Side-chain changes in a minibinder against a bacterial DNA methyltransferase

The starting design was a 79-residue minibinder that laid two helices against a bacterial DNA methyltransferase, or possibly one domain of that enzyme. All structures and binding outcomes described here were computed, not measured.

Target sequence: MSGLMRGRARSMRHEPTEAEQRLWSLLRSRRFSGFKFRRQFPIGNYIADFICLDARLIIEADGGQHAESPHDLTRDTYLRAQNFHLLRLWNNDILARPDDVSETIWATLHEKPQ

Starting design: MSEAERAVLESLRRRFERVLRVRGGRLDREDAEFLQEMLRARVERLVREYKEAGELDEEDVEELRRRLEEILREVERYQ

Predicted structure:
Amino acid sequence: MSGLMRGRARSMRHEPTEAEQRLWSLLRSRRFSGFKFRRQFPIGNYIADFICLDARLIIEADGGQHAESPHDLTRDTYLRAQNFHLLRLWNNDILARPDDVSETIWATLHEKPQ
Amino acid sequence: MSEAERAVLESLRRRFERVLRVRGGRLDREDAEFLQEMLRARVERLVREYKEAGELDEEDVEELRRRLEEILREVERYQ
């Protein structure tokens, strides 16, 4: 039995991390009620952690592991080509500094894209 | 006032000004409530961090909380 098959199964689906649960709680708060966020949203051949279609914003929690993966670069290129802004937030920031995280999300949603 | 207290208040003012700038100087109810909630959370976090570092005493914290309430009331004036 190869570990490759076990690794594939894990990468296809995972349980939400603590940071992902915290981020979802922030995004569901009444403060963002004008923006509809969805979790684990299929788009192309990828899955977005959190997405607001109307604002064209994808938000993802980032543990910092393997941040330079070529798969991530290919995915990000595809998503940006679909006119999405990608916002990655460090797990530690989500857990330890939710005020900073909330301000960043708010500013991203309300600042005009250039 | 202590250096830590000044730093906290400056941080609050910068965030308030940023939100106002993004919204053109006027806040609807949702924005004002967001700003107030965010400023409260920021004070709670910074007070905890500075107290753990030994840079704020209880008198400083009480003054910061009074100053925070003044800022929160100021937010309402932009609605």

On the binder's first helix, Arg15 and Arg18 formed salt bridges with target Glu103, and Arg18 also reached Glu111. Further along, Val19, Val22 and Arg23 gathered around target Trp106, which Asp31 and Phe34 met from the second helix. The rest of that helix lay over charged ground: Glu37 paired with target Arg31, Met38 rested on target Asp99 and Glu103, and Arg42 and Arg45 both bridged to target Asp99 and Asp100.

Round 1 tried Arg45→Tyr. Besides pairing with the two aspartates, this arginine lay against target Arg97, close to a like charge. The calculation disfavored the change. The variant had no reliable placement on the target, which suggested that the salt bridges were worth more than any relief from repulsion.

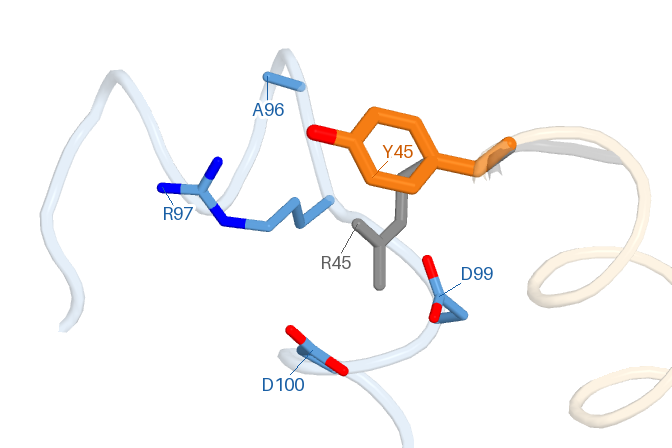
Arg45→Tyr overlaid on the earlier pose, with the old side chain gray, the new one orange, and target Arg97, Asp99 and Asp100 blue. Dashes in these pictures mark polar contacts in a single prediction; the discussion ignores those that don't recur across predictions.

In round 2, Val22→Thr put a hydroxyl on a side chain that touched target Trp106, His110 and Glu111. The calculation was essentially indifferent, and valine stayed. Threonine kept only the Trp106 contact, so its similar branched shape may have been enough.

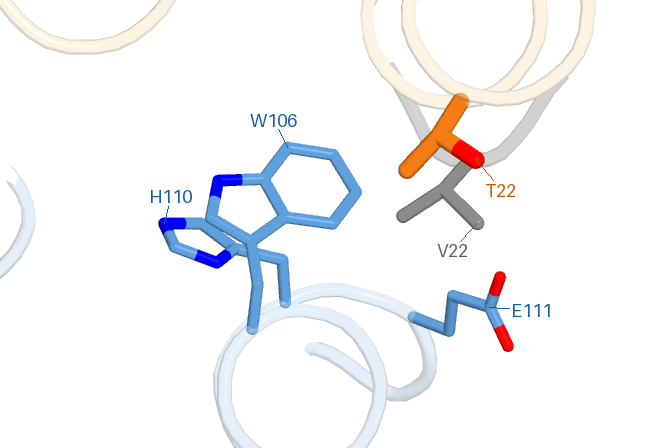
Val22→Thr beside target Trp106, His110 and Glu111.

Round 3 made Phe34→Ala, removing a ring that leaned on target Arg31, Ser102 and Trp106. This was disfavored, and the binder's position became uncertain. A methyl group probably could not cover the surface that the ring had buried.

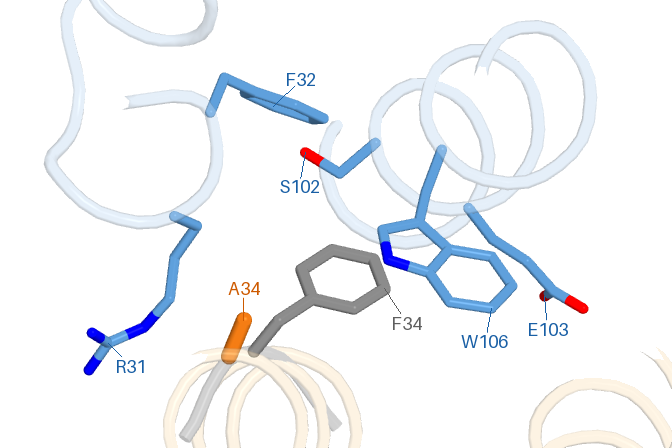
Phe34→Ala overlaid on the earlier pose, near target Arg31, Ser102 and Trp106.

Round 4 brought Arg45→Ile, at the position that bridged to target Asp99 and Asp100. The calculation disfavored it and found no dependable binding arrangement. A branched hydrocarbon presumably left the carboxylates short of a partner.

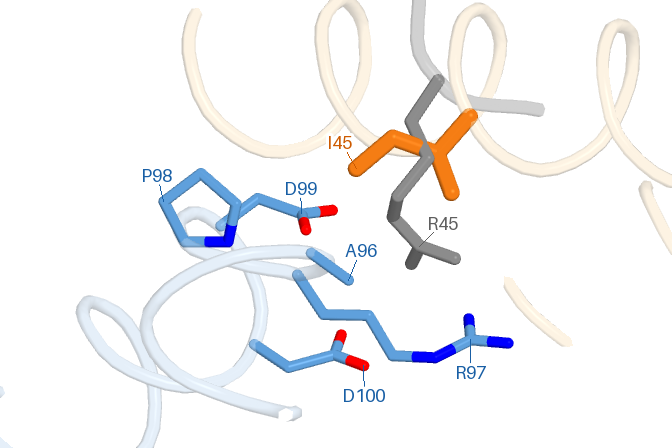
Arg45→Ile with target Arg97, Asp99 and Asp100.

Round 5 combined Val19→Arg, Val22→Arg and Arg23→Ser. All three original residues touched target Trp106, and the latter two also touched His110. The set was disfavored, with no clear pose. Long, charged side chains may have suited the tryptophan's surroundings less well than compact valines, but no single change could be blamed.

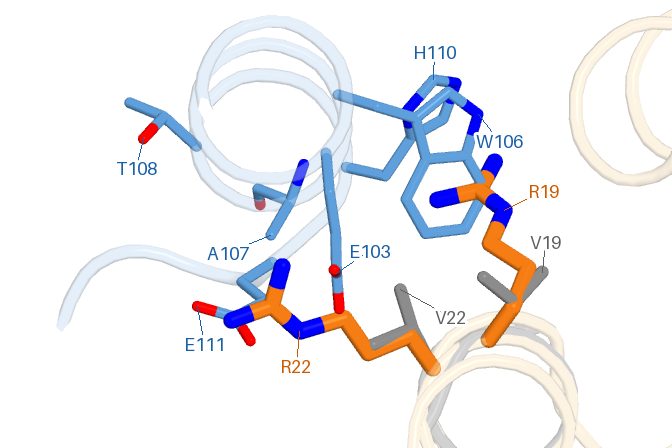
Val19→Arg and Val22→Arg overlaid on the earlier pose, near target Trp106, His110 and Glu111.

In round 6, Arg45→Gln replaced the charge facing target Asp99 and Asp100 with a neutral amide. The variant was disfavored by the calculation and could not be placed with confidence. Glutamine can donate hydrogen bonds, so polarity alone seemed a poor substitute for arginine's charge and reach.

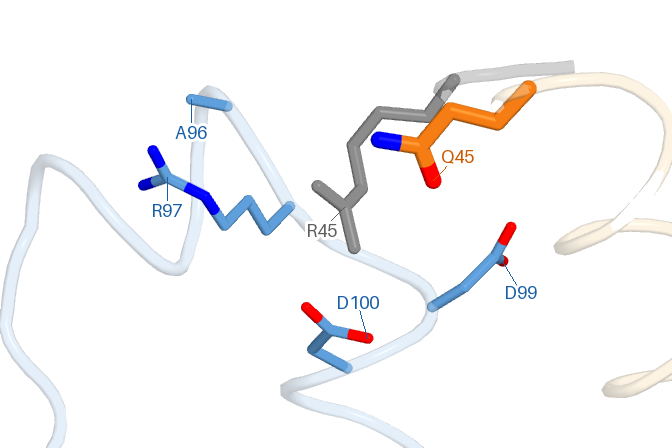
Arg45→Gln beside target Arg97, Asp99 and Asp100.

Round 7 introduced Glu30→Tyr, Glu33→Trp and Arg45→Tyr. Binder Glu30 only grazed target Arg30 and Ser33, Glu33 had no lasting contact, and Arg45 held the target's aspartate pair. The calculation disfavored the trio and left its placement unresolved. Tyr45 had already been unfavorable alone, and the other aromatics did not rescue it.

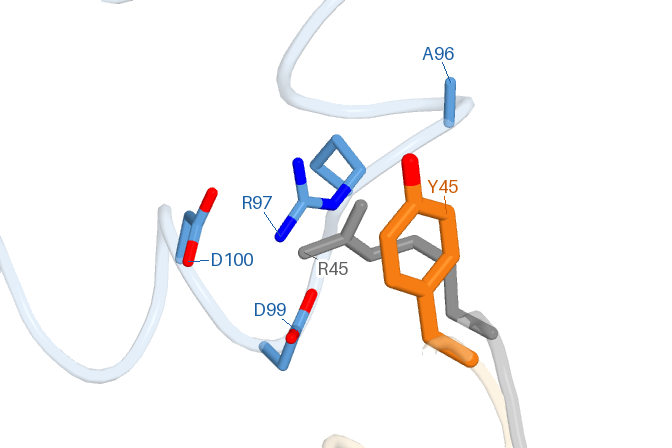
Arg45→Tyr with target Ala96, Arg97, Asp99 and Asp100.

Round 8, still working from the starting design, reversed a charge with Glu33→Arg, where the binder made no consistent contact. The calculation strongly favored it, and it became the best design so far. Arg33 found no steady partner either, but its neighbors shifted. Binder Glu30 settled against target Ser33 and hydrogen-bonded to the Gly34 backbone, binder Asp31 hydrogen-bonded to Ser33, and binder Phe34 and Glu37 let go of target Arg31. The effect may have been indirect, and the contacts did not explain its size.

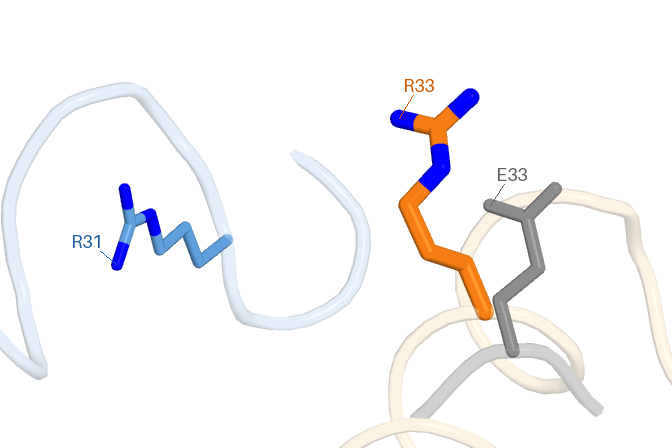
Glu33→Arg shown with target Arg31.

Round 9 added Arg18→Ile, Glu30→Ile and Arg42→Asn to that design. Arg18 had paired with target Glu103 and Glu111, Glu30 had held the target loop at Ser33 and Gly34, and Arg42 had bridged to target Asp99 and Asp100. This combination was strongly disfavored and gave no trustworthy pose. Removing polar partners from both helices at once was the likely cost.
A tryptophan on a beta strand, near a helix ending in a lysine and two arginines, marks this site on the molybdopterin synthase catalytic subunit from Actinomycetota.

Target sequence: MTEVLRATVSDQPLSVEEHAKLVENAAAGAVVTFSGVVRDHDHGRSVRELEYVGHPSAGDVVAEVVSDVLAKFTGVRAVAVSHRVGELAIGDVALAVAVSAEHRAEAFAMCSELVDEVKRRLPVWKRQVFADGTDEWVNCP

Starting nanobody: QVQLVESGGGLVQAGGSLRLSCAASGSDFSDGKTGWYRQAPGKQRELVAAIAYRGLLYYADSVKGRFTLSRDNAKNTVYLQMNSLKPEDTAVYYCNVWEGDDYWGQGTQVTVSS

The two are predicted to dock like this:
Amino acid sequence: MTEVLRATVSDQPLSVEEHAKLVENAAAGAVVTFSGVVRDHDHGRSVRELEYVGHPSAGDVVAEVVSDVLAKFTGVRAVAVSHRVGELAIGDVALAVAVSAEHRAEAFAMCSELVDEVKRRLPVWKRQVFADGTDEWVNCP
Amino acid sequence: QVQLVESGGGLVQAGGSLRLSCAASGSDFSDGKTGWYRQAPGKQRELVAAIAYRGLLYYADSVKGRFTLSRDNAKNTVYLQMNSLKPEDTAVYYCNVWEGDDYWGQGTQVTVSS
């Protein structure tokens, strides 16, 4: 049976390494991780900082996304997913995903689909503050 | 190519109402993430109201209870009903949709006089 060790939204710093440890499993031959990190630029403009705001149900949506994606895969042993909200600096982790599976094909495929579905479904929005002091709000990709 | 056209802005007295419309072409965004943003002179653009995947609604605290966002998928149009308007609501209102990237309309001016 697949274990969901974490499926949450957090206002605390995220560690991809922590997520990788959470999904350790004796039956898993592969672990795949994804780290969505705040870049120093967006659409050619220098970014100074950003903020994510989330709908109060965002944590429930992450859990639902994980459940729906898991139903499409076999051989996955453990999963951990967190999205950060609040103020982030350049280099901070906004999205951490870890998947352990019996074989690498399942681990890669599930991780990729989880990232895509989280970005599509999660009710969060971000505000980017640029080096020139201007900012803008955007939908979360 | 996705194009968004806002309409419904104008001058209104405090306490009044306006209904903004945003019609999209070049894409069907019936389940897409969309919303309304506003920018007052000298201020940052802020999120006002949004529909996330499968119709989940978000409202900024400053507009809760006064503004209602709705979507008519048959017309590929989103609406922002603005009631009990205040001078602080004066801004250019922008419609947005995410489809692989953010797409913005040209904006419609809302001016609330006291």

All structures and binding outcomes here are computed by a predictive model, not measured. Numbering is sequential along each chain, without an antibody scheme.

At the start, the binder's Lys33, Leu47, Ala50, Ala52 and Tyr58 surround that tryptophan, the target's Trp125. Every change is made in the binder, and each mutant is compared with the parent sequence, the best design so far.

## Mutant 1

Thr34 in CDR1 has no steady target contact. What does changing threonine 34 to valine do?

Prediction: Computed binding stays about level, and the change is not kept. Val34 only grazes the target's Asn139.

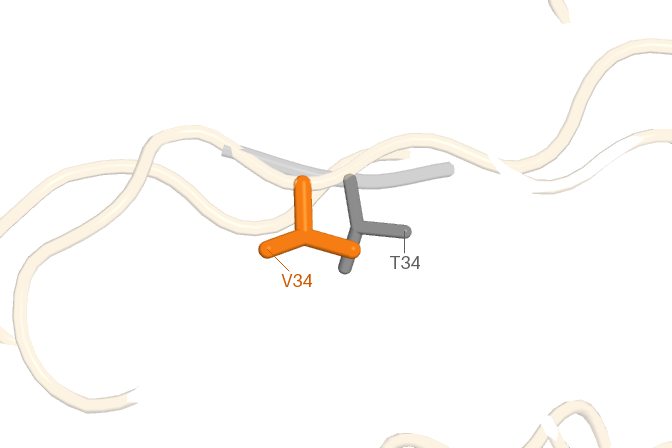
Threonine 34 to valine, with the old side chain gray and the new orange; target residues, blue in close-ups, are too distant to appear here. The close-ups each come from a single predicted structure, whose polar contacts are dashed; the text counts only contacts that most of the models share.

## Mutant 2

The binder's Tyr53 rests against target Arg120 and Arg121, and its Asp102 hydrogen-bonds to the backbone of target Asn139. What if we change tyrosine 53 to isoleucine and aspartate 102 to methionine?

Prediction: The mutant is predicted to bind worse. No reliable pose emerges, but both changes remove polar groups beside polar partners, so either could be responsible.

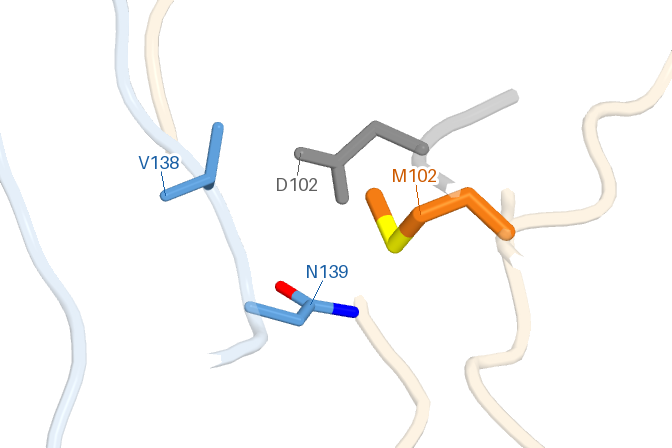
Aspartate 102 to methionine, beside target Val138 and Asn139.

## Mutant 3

——————————

* _Aim of the task_:
Pick every line from the listing holding the string "outcomes", and copy it.

* _Solution for this task_:
The starting design was a 79-residue minibinder that laid two helices against a bacterial DNA methyltransferase, or possibly one domain of that enzyme. All structures and binding outcomes described here were computed, not measured.
All structures and binding outcomes here are computed by a predictive model, not measured. Numbering is sequential along each chain, without an antibody scheme.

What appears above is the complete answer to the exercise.